_ACTION ITEM:_ Go through the data line by line. Copy each one holding the string "hydroxyl".
+++
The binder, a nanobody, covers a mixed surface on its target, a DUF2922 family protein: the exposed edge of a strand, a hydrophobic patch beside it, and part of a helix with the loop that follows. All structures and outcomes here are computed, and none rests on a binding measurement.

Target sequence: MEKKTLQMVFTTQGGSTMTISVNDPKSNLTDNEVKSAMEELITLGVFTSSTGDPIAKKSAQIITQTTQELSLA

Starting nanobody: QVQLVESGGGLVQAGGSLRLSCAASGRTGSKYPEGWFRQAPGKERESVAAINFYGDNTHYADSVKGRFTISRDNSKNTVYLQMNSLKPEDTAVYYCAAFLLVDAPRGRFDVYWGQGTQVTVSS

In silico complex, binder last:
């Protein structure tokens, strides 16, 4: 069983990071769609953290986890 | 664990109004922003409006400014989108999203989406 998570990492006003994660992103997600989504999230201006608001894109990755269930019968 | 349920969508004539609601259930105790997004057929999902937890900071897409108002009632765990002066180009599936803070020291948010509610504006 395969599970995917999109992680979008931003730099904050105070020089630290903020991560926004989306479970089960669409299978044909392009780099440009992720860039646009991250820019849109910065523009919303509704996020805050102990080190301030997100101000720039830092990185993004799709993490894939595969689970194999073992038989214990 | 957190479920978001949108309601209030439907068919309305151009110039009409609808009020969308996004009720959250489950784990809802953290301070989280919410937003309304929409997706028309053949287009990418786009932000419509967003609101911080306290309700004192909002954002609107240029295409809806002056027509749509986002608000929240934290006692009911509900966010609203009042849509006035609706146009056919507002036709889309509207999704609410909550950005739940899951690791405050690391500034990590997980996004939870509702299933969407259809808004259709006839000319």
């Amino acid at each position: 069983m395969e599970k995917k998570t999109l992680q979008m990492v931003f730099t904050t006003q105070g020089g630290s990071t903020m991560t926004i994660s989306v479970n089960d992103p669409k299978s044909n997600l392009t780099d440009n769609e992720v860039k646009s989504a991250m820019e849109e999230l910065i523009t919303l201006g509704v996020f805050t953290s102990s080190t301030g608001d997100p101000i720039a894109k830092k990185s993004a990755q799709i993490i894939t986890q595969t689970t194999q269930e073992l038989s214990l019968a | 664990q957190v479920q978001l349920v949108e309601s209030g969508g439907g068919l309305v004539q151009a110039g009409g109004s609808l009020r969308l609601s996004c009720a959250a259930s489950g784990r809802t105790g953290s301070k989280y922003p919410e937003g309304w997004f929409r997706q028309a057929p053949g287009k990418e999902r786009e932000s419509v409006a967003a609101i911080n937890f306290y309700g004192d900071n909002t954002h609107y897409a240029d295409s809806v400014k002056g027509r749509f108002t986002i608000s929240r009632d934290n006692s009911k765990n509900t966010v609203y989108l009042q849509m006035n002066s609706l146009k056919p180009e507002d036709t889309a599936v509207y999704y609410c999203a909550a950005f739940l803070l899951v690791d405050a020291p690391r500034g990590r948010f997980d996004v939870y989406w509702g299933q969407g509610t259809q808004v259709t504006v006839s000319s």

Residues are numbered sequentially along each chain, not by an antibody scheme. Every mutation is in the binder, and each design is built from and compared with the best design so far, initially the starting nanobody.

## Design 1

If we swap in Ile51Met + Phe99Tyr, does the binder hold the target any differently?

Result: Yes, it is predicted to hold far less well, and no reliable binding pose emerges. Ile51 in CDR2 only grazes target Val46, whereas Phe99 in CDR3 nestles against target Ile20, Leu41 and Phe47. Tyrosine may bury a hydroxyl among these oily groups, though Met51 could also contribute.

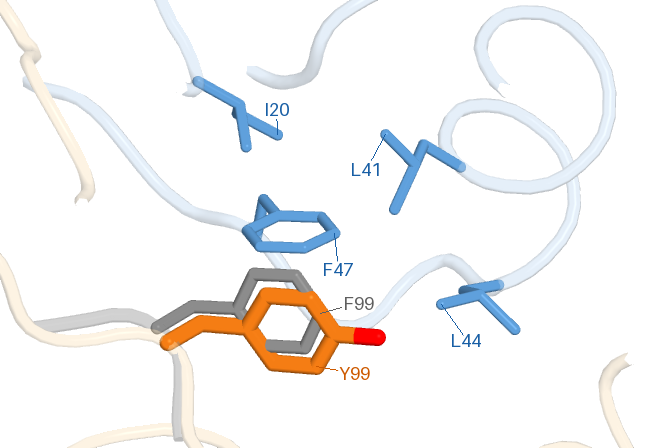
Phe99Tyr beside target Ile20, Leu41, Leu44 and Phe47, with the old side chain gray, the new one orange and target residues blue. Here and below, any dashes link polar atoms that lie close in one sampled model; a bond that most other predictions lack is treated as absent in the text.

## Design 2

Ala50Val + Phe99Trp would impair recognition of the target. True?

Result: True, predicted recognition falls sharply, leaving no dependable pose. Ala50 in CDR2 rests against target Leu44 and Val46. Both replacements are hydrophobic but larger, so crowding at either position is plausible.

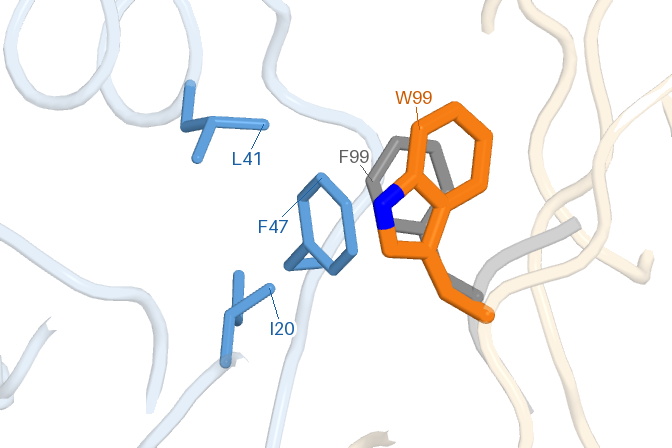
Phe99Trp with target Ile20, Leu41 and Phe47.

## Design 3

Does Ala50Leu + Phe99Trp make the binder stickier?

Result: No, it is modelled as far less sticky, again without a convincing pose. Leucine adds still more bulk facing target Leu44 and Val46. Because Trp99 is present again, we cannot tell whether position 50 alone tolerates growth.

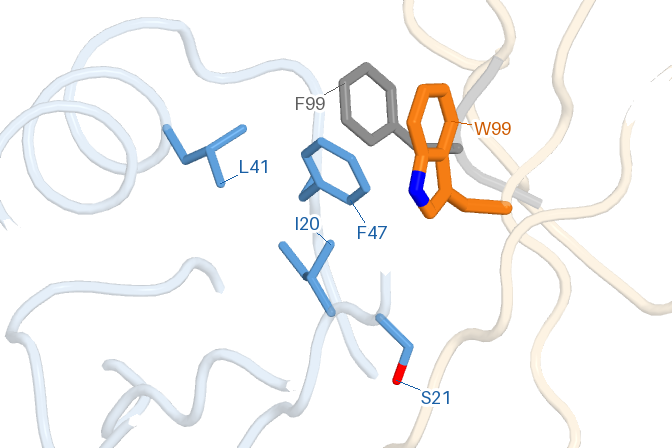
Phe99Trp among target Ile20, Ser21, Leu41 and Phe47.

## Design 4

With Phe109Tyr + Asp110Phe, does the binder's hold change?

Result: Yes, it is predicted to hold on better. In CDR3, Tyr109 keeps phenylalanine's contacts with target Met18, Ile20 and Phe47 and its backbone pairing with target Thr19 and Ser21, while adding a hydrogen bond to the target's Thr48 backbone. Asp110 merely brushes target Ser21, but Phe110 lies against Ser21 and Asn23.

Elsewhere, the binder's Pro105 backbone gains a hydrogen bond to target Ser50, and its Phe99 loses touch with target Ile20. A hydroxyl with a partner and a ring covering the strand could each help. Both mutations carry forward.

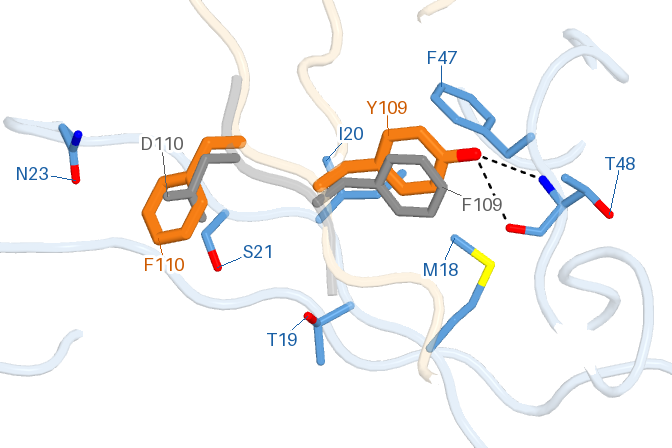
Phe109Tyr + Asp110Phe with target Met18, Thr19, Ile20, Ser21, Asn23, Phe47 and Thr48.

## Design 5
+++
_EXERCISE SOLUTION:_
Result: Yes, it is predicted to hold far less well, and no reliable binding pose emerges. Ile51 in CDR2 only grazes target Val46, whereas Phe99 in CDR3 nestles against target Ile20, Leu41 and Phe47. Tyrosine may bury a hydroxyl among these oily groups, though Met51 could also contribute.
Elsewhere, the binder's Pro105 backbone gains a hydrogen bond to target Ser50, and its Phe99 loses touch with target Ile20. A hydroxyl with a partner and a ring covering the strand could each help. Both mutations carry forward.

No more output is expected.